Work task »
Report each line of the data that has "orange" somewhere in it.

Available data »
"""

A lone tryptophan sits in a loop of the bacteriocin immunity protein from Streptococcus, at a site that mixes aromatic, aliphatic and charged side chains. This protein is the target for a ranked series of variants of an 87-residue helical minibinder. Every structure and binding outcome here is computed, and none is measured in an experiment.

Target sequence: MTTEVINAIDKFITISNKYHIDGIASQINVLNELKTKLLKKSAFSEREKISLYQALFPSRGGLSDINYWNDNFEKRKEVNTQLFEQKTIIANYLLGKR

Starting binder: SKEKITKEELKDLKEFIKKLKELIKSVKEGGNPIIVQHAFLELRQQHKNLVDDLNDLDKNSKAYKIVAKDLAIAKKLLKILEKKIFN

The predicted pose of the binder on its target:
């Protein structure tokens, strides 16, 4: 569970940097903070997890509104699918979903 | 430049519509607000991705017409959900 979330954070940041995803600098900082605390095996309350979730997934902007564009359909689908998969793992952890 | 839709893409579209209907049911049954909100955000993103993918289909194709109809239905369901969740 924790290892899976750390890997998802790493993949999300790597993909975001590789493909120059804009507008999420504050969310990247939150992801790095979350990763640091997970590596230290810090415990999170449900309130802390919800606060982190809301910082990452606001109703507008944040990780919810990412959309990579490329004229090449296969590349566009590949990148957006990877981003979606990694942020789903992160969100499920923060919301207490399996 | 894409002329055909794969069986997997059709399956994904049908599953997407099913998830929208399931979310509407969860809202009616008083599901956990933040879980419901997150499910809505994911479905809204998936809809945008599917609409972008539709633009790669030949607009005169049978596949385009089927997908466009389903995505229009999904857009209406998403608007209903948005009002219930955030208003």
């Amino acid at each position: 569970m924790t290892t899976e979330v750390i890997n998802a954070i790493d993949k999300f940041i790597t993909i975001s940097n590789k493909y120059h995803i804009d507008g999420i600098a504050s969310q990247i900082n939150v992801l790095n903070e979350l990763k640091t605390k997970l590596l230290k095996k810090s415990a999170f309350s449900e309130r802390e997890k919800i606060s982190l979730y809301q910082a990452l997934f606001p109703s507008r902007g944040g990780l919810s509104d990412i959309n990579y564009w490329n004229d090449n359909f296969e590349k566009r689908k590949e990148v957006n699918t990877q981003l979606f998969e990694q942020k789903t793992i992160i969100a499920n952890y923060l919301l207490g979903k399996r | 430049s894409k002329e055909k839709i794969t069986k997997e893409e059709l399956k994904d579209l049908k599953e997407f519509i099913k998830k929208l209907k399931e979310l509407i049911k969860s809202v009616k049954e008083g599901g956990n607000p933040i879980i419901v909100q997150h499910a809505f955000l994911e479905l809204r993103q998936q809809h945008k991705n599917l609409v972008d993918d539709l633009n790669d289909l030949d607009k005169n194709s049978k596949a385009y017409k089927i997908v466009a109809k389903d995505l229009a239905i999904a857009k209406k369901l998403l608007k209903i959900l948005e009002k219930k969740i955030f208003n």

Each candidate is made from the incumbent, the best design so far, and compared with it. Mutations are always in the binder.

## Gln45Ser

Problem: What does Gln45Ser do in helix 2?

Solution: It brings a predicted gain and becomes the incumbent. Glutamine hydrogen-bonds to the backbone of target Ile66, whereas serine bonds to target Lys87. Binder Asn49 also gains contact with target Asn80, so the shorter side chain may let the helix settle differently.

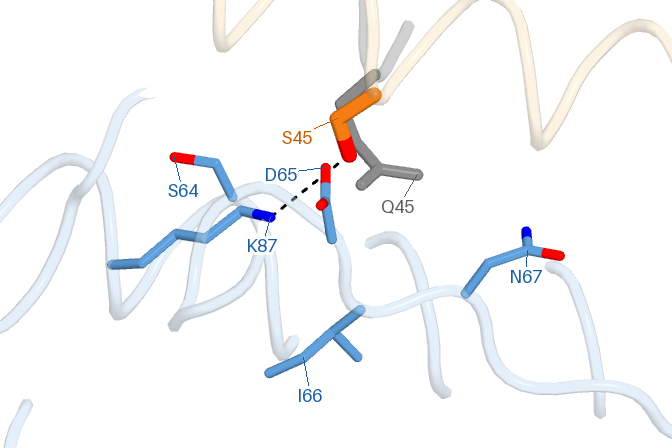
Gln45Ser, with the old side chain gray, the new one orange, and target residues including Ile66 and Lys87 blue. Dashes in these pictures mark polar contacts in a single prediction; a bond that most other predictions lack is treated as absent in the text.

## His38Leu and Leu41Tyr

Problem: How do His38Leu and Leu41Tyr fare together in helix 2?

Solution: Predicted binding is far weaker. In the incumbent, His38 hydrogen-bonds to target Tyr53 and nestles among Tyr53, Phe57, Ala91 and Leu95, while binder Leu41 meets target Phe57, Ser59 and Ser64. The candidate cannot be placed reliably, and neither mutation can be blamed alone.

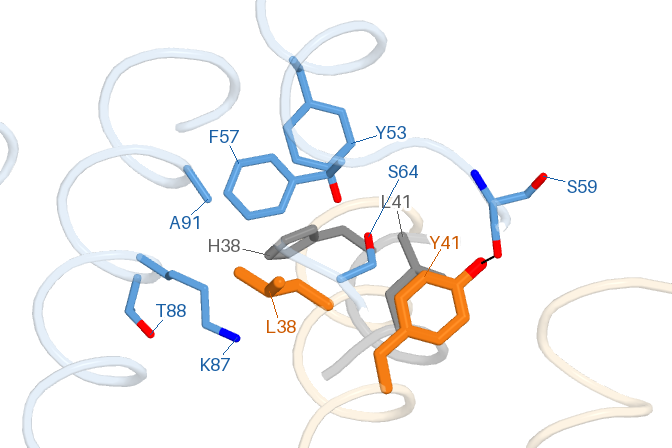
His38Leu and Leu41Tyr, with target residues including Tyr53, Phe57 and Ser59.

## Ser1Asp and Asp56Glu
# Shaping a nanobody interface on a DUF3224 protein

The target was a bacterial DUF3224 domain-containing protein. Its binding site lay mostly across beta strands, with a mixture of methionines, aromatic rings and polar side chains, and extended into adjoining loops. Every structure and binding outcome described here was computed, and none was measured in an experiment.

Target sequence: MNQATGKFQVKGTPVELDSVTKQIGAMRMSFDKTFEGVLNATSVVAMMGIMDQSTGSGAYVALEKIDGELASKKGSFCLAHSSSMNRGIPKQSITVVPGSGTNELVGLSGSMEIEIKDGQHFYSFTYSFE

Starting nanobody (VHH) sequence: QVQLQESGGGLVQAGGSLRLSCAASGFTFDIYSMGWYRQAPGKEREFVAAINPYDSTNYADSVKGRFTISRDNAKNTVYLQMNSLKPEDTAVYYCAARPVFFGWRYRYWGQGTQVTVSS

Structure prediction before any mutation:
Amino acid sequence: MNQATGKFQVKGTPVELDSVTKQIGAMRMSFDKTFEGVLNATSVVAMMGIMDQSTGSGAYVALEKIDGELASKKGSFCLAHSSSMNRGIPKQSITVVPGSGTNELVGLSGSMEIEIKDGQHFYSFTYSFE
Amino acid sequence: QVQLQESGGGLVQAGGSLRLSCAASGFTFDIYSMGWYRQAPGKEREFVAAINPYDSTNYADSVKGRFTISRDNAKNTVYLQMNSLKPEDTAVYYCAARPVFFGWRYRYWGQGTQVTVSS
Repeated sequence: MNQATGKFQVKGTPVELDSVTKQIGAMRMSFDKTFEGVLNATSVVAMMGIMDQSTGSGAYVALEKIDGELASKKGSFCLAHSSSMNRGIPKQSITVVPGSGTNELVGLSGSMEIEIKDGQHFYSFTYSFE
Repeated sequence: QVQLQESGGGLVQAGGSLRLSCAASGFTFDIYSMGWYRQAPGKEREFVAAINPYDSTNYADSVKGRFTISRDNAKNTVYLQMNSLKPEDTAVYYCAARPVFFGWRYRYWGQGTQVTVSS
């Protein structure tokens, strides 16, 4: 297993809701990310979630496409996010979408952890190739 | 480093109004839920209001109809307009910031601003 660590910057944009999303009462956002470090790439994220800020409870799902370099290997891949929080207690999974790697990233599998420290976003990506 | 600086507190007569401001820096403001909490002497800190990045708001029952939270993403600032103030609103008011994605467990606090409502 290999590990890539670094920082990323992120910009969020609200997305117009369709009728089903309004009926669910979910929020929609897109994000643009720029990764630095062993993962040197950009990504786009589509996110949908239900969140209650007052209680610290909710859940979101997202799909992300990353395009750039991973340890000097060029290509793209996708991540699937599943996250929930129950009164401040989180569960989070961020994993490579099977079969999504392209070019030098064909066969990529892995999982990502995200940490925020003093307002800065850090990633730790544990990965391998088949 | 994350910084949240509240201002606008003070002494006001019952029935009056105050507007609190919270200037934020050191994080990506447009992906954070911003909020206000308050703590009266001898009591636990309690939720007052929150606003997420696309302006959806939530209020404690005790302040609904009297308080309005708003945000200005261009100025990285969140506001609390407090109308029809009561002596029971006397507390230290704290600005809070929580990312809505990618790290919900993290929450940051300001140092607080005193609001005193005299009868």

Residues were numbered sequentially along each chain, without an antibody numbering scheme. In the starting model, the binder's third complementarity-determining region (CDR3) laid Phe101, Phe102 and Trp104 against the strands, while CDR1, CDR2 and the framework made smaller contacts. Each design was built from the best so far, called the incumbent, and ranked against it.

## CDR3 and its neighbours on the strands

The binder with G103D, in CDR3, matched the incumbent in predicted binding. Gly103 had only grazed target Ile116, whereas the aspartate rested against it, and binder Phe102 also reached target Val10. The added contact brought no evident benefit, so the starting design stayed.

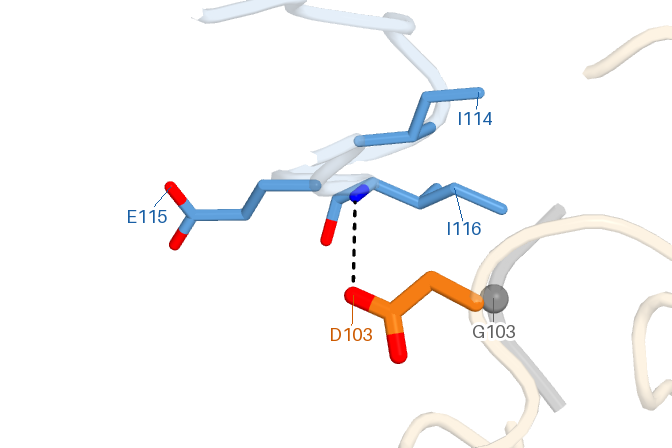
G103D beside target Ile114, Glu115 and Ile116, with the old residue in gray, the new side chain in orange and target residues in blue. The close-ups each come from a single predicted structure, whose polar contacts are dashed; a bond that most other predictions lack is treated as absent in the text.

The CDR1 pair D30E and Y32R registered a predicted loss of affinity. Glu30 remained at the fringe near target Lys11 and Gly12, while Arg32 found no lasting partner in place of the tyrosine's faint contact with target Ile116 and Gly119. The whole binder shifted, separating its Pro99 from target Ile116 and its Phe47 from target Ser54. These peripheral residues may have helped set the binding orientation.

"""

Answer for the task »
Gln45Ser, with the old side chain gray, the new one orange, and target residues including Ile66 and Lys87 blue. Dashes in these pictures mark polar contacts in a single prediction; a bond that most other predictions lack is treated as absent in the text.
G103D beside target Ile114, Glu115 and Ile116, with the old residue in gray, the new side chain in orange and target residues in blue. The close-ups each come from a single predicted structure, whose polar contacts are dashed; a bond that most other predictions lack is treated as absent in the text.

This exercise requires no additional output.